Targets... good or bad?

There was a quiet U-turn of sorts this week when Andrew Lansley decided to reintroduce targets to control hospital waiting times.  Why?  Because it turns out that more NHS patients are waiting longer than 18 weeks for treatment since the government scrapped targets in May last year.

Of the patients treated in September 2011, almost 18,000 more had to wait longer for treatment than in May last year.  In neurosurgery, there was an increase of 66% in patients who had to wait more than 18 weeks.

This raises interesting questions for a liberal blog, whose default position should be less central control, give power and responsibility to the doctors and nurses closest to the patients. 

In fact, Andrew Lansley has had to say that the Department for Health will now begin monitoring the numbers of patients waiting longer than 18 weeks.

You might draw the conclusion, as Labour is doing, that if you scrap the central targets then the quality of service goes down.  That their "top-down" approach, vilified by Tories and Lib Dems at the last election, does actually work.

For me, it sums up that you need to look beyond the rhetoric of "top-down versus bottom-up".  You can have a health service which delegates authority, responsibility and innovation to the lowest tier and still maintain central targets of an acceptable service.

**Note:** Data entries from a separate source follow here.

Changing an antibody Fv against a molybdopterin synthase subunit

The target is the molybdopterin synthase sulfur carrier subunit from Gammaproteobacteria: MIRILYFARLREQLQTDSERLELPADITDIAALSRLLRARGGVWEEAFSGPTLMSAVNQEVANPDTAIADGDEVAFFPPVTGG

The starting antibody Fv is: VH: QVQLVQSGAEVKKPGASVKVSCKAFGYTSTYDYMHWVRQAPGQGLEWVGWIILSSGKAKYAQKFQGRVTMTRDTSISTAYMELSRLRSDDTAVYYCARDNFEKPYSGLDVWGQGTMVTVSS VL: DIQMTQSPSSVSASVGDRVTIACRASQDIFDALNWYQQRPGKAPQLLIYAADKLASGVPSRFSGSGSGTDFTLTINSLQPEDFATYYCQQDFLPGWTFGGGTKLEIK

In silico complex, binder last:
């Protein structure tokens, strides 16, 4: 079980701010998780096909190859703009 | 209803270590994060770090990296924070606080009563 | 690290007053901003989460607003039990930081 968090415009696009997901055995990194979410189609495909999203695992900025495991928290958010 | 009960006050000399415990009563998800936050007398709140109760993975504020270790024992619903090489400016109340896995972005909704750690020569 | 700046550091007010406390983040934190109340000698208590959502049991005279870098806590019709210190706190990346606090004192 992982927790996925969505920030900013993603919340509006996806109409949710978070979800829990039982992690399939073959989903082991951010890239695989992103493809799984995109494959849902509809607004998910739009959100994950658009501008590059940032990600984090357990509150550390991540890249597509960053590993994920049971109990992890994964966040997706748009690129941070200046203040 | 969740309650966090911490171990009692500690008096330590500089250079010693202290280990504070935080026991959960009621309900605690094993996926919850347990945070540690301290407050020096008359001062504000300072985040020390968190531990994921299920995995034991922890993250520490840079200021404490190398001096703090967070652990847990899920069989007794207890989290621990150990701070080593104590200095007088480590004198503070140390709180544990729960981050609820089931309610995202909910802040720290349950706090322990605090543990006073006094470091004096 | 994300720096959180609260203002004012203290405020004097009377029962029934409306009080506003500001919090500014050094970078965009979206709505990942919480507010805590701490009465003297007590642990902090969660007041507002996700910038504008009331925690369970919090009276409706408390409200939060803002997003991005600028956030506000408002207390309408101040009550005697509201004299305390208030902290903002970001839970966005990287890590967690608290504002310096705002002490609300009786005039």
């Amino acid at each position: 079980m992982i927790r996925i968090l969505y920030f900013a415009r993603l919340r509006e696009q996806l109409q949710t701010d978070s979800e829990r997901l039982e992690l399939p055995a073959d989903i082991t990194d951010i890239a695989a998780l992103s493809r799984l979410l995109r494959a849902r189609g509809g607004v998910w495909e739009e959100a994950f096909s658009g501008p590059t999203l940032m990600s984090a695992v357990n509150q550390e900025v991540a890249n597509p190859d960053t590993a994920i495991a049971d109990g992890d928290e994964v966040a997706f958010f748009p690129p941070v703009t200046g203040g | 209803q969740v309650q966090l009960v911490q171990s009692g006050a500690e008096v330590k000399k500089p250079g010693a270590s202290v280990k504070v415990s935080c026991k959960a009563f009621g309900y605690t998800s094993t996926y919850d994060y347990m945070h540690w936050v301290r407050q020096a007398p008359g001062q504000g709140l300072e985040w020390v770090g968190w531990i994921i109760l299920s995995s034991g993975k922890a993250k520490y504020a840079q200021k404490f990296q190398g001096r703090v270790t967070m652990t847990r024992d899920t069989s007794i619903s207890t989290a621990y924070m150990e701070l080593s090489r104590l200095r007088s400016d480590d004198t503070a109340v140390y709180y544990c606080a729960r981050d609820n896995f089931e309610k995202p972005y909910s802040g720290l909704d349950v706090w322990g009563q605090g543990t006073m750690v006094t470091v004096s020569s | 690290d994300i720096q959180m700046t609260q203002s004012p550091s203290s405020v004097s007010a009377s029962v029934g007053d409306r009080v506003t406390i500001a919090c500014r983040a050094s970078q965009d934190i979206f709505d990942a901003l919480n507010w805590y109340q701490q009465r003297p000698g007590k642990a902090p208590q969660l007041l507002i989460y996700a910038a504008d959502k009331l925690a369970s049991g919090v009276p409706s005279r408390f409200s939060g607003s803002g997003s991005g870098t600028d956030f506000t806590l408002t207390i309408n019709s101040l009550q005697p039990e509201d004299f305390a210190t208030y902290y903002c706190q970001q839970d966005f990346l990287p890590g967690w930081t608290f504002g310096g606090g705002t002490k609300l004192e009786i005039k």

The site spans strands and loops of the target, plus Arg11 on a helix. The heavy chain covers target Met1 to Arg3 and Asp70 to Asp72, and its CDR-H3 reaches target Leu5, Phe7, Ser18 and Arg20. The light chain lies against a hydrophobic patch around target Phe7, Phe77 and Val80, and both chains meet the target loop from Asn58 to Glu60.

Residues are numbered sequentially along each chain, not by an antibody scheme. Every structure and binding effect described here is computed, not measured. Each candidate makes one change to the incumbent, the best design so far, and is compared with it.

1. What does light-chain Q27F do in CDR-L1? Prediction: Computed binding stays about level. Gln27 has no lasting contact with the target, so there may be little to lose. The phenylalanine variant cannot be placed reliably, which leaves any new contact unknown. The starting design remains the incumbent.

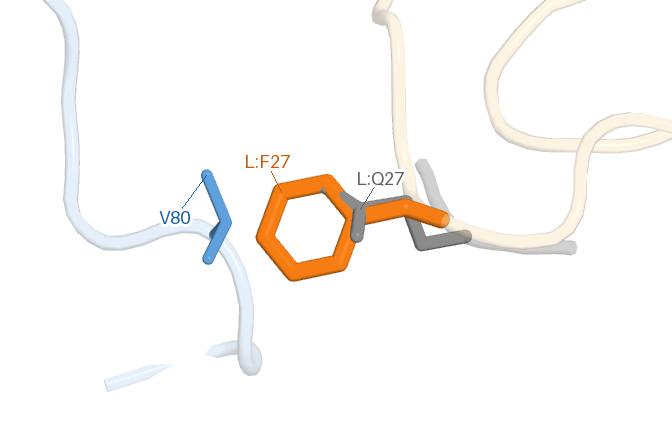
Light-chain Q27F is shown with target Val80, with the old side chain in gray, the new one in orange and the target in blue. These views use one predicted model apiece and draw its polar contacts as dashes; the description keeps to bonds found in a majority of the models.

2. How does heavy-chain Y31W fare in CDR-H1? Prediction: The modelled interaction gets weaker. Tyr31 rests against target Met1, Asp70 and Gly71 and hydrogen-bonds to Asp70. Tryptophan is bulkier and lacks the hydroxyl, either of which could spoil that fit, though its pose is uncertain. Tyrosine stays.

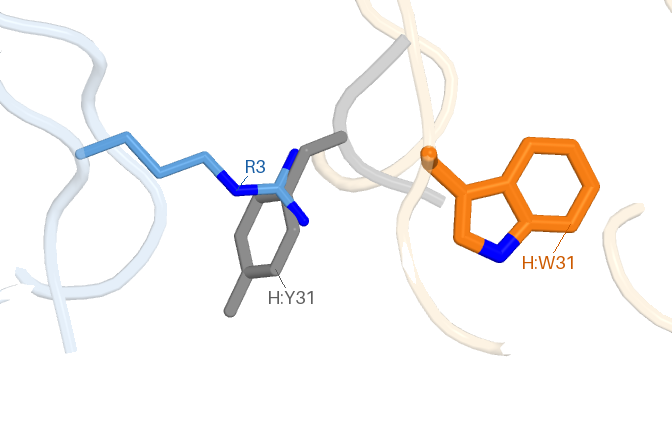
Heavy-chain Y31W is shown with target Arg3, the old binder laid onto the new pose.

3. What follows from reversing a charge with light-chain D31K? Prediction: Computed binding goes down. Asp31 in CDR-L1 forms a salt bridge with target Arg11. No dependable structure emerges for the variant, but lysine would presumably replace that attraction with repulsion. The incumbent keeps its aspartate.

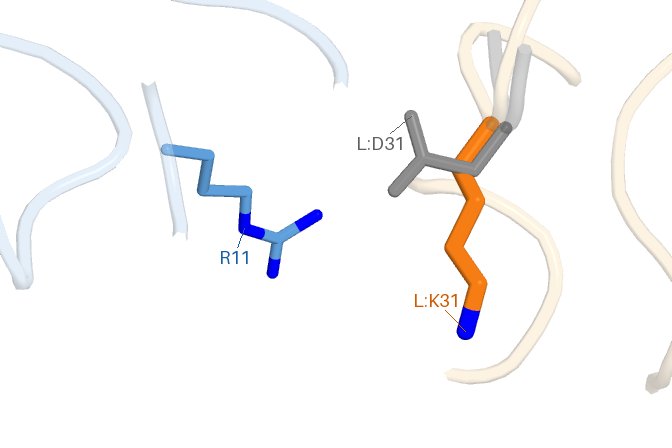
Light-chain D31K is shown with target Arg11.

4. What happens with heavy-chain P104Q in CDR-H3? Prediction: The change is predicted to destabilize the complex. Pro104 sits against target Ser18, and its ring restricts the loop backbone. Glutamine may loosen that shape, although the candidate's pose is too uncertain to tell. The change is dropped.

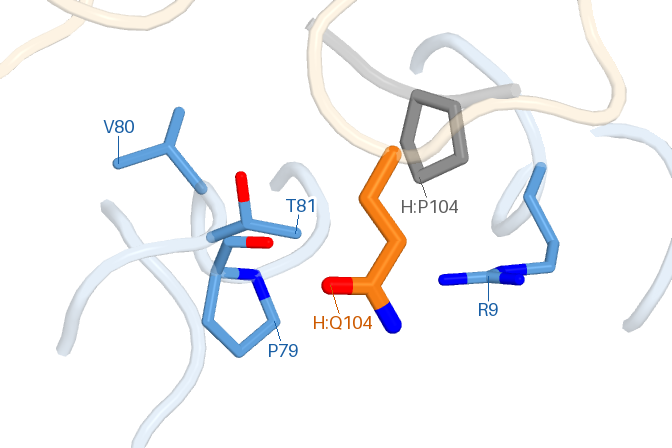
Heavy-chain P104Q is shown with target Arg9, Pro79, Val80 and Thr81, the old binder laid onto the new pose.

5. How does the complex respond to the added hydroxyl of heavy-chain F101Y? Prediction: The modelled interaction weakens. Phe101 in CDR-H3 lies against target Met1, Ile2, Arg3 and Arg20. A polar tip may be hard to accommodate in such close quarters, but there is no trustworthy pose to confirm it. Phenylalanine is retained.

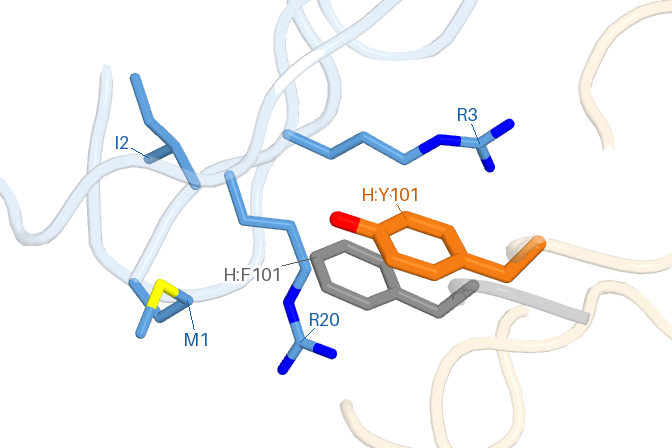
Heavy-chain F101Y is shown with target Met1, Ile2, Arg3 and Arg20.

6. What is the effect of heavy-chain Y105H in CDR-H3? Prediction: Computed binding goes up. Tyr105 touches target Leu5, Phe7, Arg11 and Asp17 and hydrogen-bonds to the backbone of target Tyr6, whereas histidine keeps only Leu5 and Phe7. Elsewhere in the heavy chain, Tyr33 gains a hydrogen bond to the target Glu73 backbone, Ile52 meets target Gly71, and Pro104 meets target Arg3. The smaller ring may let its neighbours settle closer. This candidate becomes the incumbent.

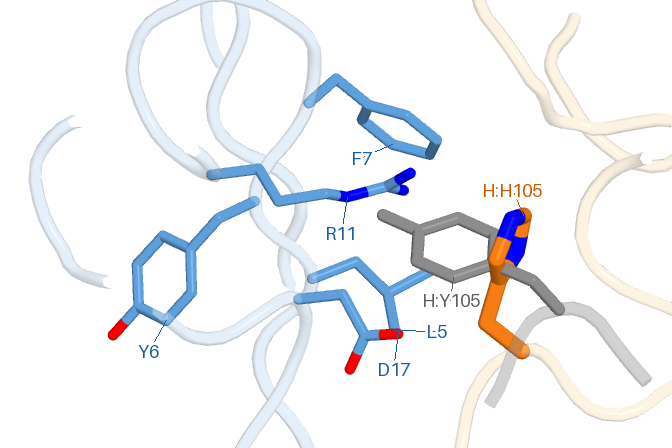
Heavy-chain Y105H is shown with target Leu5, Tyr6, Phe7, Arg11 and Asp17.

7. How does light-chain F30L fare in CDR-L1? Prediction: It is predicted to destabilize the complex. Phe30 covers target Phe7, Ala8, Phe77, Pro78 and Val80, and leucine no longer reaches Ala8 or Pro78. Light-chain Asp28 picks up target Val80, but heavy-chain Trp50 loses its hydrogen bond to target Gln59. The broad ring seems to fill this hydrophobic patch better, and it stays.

Any business (public or private) delivering a service needs to measure itself against certain standards.  Setting those targets isn't a straitjacket that hinders innovation, since hospitals can always exceed the target or be named and shamed if they miss the target, just as a private business would be if it performed less well compared with its competitors.

I began reading Sir Michael Barber's book (he was Head of Tony Blair's "Delivery Unit") on what he calls "deliverology", what others call "top down targets".  It was hardgoing, but it convinced me that its central approach was a sensible one.  It's based firmly on the idea of reducing the layers of bureaucracy or chain of delivery between politicians saying what the service should look like and hospitals or schools delivering that service.

The coalition like Sir Michael's ideas enough to have exported him to try and sort out Pakistan's education system, something we're pumping tons of DFID money into.

And it seems to be wholly possible to have central targets, as long as there is freedom for service providers to have control of their own budgets and ideas to deliver that service as they see fit.  That's the important part of the "bottom-up" approach that we really need to get cracking with.